[[ Supplied records open ]]
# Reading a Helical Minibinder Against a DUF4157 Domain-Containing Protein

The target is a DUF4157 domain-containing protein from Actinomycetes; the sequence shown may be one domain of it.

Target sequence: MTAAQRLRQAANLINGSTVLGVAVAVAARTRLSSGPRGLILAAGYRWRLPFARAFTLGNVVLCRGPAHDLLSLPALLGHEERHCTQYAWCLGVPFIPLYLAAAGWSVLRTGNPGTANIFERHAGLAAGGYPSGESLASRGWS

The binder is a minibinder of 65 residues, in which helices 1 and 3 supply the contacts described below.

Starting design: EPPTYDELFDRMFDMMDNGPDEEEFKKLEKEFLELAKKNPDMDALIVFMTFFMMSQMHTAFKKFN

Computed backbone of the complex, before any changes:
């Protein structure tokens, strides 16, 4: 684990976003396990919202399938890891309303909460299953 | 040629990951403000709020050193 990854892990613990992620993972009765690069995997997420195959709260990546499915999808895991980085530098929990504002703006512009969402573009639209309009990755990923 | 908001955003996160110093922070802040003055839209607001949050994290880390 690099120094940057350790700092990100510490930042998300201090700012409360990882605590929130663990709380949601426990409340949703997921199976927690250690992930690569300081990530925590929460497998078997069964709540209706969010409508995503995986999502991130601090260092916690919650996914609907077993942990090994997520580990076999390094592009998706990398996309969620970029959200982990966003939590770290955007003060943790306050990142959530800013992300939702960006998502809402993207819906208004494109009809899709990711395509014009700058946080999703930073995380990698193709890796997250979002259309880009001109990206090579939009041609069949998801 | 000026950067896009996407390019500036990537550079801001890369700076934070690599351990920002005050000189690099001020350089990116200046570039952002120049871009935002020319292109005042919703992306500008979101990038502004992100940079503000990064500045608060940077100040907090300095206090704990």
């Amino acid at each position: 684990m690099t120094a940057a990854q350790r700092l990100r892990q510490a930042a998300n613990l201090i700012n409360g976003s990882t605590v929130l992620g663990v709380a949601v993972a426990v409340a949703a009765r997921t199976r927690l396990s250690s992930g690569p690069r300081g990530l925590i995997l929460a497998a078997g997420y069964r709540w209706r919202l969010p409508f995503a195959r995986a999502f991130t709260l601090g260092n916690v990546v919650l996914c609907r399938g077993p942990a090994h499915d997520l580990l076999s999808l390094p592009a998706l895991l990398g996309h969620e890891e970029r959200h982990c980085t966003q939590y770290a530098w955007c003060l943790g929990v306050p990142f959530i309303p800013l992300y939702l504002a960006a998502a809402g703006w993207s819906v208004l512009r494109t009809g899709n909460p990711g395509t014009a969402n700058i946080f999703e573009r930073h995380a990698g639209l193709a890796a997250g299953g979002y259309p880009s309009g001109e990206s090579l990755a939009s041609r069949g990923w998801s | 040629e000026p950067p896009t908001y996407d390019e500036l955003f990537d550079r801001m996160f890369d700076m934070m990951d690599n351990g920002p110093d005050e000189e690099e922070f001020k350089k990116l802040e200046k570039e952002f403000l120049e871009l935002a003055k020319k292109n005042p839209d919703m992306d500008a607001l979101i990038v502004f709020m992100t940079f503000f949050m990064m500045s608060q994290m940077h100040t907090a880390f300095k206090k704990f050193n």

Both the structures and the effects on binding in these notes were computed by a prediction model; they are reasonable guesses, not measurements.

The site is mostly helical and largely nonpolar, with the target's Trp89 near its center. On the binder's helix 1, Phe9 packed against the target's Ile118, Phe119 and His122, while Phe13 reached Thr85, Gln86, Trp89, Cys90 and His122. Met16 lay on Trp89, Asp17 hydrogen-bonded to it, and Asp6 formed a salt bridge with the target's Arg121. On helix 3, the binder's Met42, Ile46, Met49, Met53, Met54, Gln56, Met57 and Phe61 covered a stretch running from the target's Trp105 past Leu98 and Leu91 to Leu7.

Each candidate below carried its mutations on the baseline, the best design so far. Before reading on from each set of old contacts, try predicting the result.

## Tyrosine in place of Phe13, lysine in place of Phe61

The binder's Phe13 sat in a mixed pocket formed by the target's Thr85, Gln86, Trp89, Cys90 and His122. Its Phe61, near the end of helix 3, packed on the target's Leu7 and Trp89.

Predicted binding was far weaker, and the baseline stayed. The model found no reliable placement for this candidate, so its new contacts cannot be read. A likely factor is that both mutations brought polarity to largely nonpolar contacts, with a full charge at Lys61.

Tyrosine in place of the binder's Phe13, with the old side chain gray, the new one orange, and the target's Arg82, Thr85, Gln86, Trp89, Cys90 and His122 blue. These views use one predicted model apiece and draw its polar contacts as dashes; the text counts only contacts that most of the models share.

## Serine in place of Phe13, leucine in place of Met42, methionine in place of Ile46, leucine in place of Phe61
[[ Supplied records closed ]]
#### What is needed
Count every line of the data in which the word "sequence" appears, and report only the total.

#### Response to the exercise
2